Sem se mover do lugar, o lojista parece se dividir em três. O primeiro engata uma história na outra sem parar. Outro faz cálculos de troco de cabeça em velocidade impressionante, levando a mão direita trêmula sempre às cédulas corretas na caixa registradora. Já o terceiro Waldemar controla o movimento da loja de revesguelho e emite comandos batendo uma pedrinha contra o balcão. Conforme a batida, os funcionários também entendem quando é preciso ficar atento a uma tentativa de furto.
A pedrinha será uma das relíquias que o dono levará da loja, bem como o último pé de kichute, salvo quando a marca saiu de linha.
Ele faz tudo ao mesmo tempo. Enquanto alcança R$ 20 a um flanelinha que troca moedas por cédulas, conta como conheceu a esposa mais de 20 anos mais moça por quem está de mudança assim que a papelada de fechamento da loja permitir.
— Foi na praia de Morro Branco, que fica em... — Waldemar bate a pedra no balcão e Mercedes se materializa ao lado. — Mercedes, em que município fica Morro Branco?
— Beberibe.
— Isso. Em Beberine, no Ceará. E isso que a mãe dela havia recomendado não se apaixonar por um gaúcho.
Segundo Waldemar, a esposa tem um problema circulatório e foi aconselhada pelos médicos a não envelhecer em um lugar frio. Decidiram morar em Goiânia, onde ela tem mais de 10 irmãos. Ele diz ter repetido a história dezena de vezes nos últimos dias, tal o interesse da imprensa pelo fim da Botinha. Conta ter sido procurado por um jornal de São Paulo.

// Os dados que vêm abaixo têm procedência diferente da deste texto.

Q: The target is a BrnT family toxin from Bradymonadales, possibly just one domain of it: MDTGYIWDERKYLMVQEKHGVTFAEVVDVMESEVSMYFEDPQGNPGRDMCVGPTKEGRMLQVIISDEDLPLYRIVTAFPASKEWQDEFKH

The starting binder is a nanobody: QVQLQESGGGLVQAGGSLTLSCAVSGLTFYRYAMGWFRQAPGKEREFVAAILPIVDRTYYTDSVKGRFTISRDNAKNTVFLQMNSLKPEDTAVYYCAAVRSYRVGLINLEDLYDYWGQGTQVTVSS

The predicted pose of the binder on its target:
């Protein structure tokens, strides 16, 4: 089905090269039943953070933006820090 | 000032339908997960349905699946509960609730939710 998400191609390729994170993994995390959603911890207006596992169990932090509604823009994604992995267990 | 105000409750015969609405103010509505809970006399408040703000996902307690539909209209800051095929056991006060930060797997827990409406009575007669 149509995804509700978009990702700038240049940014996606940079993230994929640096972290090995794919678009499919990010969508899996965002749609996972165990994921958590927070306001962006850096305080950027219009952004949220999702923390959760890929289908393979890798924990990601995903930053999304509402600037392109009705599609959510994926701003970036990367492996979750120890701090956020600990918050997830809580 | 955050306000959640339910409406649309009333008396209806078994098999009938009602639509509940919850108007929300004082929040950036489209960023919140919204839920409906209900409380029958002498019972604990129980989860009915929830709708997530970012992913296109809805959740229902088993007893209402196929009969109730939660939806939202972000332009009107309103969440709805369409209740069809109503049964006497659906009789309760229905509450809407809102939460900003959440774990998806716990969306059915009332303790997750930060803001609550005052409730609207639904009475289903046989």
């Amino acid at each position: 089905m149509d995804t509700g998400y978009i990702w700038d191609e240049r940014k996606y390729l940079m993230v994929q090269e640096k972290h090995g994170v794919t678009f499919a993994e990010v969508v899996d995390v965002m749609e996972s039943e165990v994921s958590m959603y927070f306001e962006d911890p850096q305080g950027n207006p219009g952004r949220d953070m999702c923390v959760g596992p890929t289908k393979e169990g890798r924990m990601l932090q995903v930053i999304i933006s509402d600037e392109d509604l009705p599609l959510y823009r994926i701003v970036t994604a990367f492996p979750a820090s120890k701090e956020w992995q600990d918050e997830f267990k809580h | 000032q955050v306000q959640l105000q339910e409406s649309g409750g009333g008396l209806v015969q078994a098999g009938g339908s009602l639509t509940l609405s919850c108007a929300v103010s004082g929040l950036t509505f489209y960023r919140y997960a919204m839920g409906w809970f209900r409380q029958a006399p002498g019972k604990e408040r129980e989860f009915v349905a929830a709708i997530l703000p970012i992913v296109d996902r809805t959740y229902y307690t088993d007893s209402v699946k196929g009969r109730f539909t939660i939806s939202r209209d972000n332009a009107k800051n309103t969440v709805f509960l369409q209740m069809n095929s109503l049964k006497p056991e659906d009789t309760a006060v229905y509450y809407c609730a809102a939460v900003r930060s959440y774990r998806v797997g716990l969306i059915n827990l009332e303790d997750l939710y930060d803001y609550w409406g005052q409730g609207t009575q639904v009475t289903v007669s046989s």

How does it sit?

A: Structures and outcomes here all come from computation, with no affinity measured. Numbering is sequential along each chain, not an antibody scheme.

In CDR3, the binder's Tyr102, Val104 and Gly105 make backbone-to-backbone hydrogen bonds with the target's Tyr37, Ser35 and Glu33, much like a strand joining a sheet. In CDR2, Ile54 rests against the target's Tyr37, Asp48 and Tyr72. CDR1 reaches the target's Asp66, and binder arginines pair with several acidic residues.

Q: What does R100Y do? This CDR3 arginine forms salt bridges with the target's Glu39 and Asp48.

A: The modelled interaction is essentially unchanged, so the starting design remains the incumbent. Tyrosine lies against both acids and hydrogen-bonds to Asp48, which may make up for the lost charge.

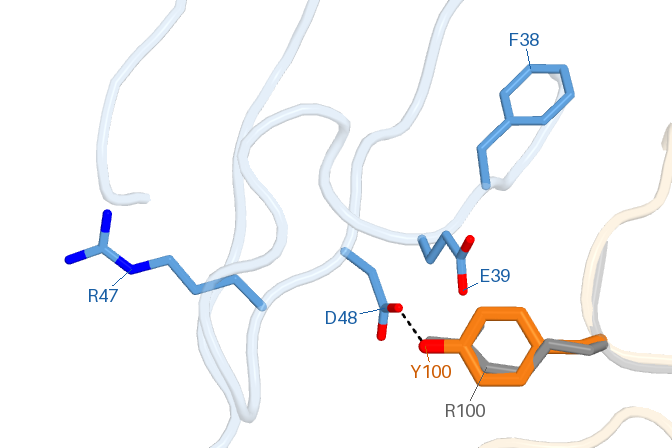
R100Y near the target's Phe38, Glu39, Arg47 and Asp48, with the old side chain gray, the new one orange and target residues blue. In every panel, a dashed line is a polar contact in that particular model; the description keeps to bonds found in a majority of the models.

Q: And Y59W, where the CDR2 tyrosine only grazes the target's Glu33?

— Mas eu desconfio que essa reportagem não vai sair, porque a menina queria porque queria que eu falasse algo sobre o governo. Eu aprendi que lojista tem de se dar bem com todo mundo, então sobre política, religião e futebol eu não falo com ninguém — diz.
Mais ou menos. Sobre religião, Waldemar fala um bocado. Na caixa registradora, colou os dizeres: "Maria passa na frente". Algo a ser repetido em momentos de dificuldade, para que Nossa Senhora abra caminhos. Também junto à registradora ele plastificou o mantra budista "Nam myoho renge kyo" e, no verso, a sua livre tradução do Sutra de Lótus, escrita à caneta: "Devota-te a lei de causa e efeito que rege a vida".
— Eu interpreto que a sorte está com todo mundo. O que volta para ti é o que tu oferece para os outros. Aquele camarada que troca as moedas aqui, por exemplo. Se ele me fez dar R$ 10 a mais agora, tudo bem. Deixo passar. Problema é dele, que se me passar a perna, um dia vai perder o lugar para trocar as moedas dele. Entende?
Sendo o último dia da loja, não faz muito sentido. Mas é apenas mais um exemplo de que Waldemar passa as últimas horas fingindo não serem as últimas. É Mercedes quem, perto dos últimos minutos de atividade, sai dos fundos da loja com fatias de torta e oferece aos clientes. Waldemar age naturalmente, à exceção das palavras decoradas, mas sinceras, que repete a cada cliente que aproveita a última compra para contornar o balcão e se despedir:
— Eu levo no meu coração a fotografia de todos vocês.
Chegada a hora de fechar a loja, Waldemar insiste para que o repórter leve uma alpargata como lembrança. Após muito insistência, aceito trocar o presente por uma última foto dele em frente à loja. Mercedes vai junto, conduzindo o marido pelo braço. Assim, o último retrato da Botinha é o que não poderia deixar de ser: o de um par sorridente.